Published with written permission from SPSS Statistics Inc., an IBM Company.

Note: If you ran the point-biserial correlation procedure using SPSS Statistics version 26 or an earlier version of SPSS Statistics, the Correlations table will look like the one below:

The results in this table are identical to those produced in versions 27 and 28 (and the subscription version of SPSS Statistics), but are simply displayed using a different layout (i.e., the results are displayed in a matrix where the correlations are replicated).

The Correlations table actually states that the “Pearson Correlation” has been run because the point-biserial correlation is simply a special case of Pearson’s product-moment correlation, which is applied when you have two continuous variables, whereas in this case one of the variables is measured on a dichotomous scale. Therefore, don’t be concerned that you have run a Pearson’s correlation instead of a point-biserial correlation. As long as you have set up your data correctly in the Variable View of SPSS Statistics, as discussed earlier, a point-biserial correlation will be run automatically by SPSS Statistics.

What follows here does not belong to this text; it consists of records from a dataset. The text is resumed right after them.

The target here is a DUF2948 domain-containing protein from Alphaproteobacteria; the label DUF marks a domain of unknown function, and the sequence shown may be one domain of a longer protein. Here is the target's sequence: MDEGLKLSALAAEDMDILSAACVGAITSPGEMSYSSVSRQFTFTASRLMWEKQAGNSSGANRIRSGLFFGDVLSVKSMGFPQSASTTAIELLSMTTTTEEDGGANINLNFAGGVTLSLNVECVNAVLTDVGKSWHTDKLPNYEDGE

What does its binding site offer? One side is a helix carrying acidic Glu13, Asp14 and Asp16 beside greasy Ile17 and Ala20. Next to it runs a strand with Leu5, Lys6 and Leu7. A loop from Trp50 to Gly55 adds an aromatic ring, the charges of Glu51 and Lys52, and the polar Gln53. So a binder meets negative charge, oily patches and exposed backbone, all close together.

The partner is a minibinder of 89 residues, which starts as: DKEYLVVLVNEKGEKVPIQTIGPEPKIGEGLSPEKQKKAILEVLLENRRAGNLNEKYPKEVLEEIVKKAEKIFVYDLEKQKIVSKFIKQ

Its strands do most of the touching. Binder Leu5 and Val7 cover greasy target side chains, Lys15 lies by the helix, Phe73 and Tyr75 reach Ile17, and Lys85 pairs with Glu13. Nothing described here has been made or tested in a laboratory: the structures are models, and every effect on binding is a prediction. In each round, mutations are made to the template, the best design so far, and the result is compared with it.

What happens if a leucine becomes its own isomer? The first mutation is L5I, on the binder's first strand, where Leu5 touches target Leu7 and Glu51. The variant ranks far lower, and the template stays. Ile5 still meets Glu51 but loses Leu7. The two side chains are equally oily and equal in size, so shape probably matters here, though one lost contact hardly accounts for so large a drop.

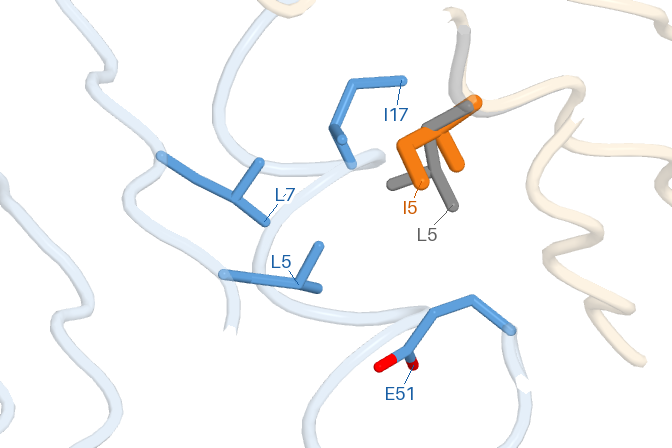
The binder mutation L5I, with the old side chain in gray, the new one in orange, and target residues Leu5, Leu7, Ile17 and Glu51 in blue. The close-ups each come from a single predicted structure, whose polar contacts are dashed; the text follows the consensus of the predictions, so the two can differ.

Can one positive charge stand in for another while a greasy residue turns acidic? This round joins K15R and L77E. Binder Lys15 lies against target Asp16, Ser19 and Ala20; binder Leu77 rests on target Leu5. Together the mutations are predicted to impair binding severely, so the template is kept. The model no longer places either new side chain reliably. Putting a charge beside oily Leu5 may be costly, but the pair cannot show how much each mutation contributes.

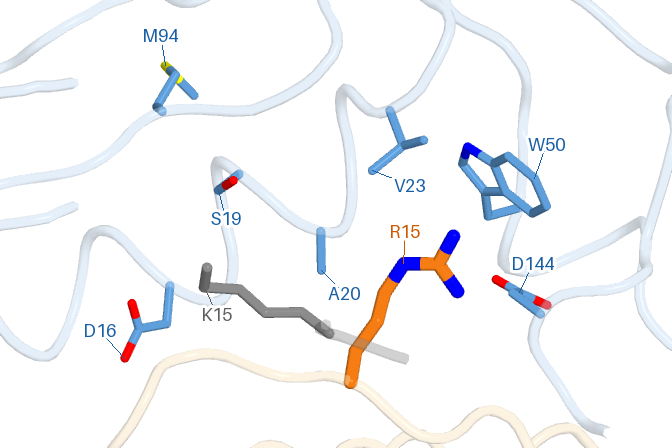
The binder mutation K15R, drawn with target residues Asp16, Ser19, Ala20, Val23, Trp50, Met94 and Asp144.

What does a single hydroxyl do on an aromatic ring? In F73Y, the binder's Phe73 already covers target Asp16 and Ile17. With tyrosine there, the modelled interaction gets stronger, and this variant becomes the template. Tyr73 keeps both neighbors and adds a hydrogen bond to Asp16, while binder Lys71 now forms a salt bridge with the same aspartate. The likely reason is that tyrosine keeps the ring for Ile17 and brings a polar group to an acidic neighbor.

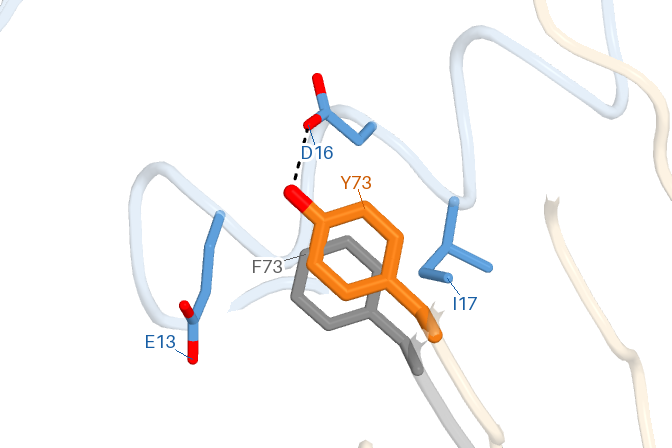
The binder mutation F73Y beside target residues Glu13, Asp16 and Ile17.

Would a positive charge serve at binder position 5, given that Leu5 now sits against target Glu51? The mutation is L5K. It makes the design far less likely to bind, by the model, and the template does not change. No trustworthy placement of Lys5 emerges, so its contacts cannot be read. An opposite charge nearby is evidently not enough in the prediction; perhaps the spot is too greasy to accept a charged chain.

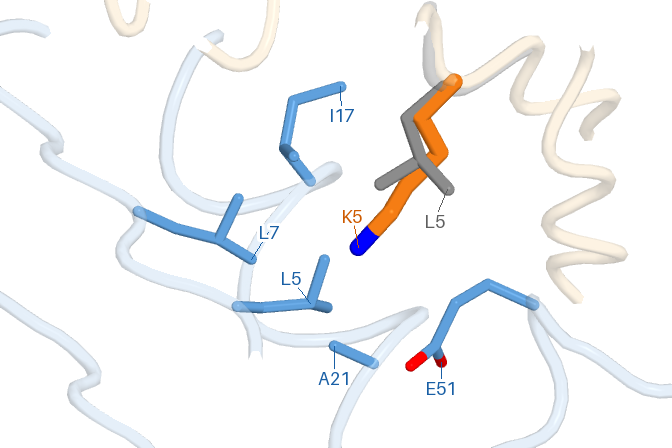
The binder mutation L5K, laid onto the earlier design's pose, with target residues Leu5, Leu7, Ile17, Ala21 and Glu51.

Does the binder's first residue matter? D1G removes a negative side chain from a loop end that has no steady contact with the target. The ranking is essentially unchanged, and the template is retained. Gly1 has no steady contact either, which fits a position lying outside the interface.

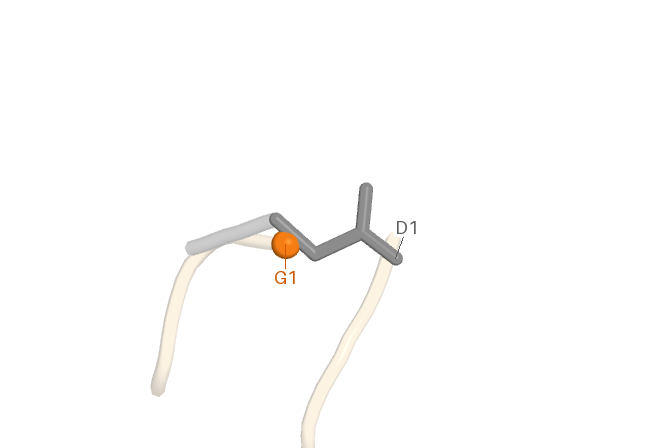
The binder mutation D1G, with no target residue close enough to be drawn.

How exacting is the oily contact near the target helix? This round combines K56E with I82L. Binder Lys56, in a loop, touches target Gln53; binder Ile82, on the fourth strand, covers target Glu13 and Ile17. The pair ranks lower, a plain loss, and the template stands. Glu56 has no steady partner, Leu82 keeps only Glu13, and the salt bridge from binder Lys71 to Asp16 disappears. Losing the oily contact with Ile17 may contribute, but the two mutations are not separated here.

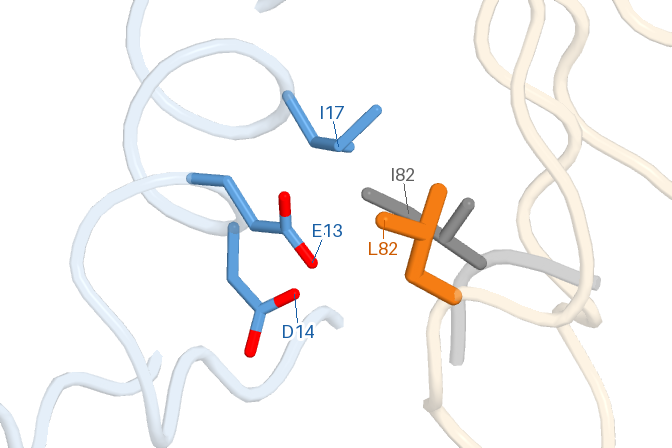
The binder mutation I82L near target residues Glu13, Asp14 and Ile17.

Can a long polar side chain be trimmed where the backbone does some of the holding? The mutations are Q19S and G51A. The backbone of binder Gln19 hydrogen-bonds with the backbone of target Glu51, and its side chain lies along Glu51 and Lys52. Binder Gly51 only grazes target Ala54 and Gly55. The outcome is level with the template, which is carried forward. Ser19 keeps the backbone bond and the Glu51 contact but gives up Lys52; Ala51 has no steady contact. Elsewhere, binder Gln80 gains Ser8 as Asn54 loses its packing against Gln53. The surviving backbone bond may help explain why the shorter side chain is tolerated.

The Correlations table presents the point-biserial correlation coefficient, the significance value and the sample size that the calculation is based on. In this example, we can see that the point-biserial correlation coefficient, rpb, is -.358, and that this is statistically significant (p = .023).

## Reporting the Point-Biserial Correlation

In our example above, you might present the results as follows:

• General

A point-biserial correlation was run to determine the relationship between engagement in an Internet advert and gender. There was a negative correlation between engagement and gender, which was statistically significant (rpb = -.358, n = 40, p = .023).